Puro fuego decías sentir
jurando consumir con eso mis entrañas
envolver con ese manto de luz mi alma impía
pero tu pretendida pureza acabó cediendo al polvo.
No cabía allí otra religiosidad que la de nuestro sexo
por eso interpretabas mi devoción a tus formas
como un impostado confesionario,
una eucaristía adeudada y sublimada en el pecado.

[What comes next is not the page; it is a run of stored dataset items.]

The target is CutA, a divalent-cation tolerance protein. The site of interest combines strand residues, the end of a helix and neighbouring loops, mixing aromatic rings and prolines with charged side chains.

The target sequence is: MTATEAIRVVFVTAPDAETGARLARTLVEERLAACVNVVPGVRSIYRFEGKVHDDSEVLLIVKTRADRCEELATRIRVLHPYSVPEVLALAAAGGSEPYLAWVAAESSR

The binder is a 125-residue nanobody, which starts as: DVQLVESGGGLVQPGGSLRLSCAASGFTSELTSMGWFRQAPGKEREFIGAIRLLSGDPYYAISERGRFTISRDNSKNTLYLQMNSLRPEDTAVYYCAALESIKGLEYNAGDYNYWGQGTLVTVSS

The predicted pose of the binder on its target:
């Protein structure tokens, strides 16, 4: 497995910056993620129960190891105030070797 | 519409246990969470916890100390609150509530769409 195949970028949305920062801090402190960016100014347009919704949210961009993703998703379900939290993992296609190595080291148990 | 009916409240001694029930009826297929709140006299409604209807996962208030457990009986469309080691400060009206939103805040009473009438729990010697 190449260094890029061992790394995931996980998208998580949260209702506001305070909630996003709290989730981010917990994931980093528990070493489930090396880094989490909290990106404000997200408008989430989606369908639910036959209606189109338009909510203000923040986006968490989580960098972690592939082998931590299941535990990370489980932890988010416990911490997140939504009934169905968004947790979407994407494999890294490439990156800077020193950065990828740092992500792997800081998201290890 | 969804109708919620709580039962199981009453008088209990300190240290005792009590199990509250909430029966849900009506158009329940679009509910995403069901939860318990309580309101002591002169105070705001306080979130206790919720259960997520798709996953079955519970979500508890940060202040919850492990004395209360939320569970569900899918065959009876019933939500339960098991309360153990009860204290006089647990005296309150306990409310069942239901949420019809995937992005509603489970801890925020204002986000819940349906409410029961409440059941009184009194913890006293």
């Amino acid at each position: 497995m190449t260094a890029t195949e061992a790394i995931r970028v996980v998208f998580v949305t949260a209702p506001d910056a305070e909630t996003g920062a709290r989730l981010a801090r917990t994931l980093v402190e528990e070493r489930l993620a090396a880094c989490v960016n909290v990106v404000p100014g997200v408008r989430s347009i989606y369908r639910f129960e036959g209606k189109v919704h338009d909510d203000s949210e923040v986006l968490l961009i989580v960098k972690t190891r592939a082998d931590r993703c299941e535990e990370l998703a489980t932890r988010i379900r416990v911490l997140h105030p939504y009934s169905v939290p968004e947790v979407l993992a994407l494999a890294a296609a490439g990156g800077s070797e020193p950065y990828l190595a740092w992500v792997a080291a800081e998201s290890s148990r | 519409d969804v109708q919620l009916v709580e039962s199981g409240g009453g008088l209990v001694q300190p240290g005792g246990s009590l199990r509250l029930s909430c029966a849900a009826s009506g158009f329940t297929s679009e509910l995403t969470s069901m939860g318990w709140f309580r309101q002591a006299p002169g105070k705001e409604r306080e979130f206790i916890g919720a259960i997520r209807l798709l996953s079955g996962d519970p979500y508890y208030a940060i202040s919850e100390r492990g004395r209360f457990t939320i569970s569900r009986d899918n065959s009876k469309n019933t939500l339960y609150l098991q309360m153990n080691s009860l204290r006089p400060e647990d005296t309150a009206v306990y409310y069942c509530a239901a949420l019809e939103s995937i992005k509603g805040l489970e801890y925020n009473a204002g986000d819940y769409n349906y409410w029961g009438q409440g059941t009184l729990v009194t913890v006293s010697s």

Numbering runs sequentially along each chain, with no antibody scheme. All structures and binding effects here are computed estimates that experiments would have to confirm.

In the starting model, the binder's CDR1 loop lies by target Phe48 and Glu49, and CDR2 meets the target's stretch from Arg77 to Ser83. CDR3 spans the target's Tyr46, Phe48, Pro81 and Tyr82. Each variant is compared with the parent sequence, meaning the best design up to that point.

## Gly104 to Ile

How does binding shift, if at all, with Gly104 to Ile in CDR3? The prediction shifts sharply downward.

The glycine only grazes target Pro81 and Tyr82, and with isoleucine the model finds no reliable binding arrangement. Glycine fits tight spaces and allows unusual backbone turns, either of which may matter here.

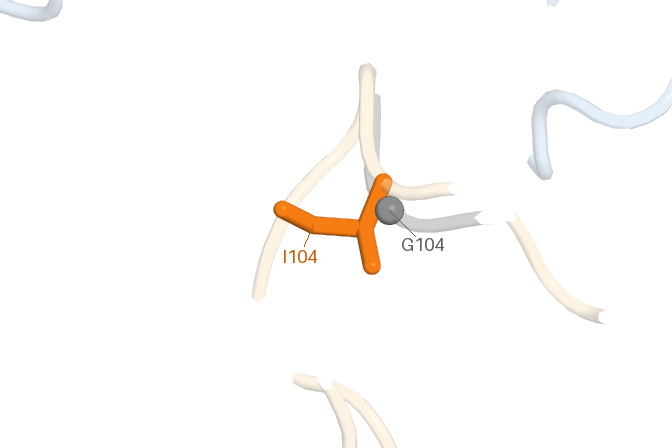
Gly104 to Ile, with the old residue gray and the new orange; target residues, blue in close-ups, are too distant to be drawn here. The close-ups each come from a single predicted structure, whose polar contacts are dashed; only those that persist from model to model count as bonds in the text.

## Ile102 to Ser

Subsumías con ese fuego mi herejía,
pretendías que viera en tus tiernos relieves el busto de Dios
para lograr la conversión definitiva
y volver nuestra sangre el sacrificio,
pero todo lo que restó de aquella ceremonia
fue consumido por su propio desengaño
saturado por el agnosticismo del corazón
por la apostasía que acabó relegándome del templo
y profanando nuestra presencia.
Yo, ángel caído
tú, Judith,
profusa, completamente radiante en su temeridad,
cegado por tu ambigua presencia
sigo cayendo
porque continúas en la memoria cual magma
que palpita luego de haber sido expulsado
de la manera más ígnea y destructiva.
“Luz se vuelve cuanto toco
Y carbón cuanto abandono:
Llama soy sin duda alguna”
Rezaba Nietzsche en su Ecce Homo
y así este volcán que persiste en su erupción
(la metáfora extraviada de aquella pasión incendiaria)
continuará conspirando durante las noches
mortalmente claras,
sofocándonos
avasallando el espacio
donde solíamos saborear la carne del abismo,
al borde de la cama a punto de quemarse
callando deliberadamente y a espaldas del sacramento,
cada una de nuestras virtudes
para luego desaparecer, sobrepasados,
demasiado corroídos para salvaguardar las bendiciones
y sortear el cálculo milenario de la creación.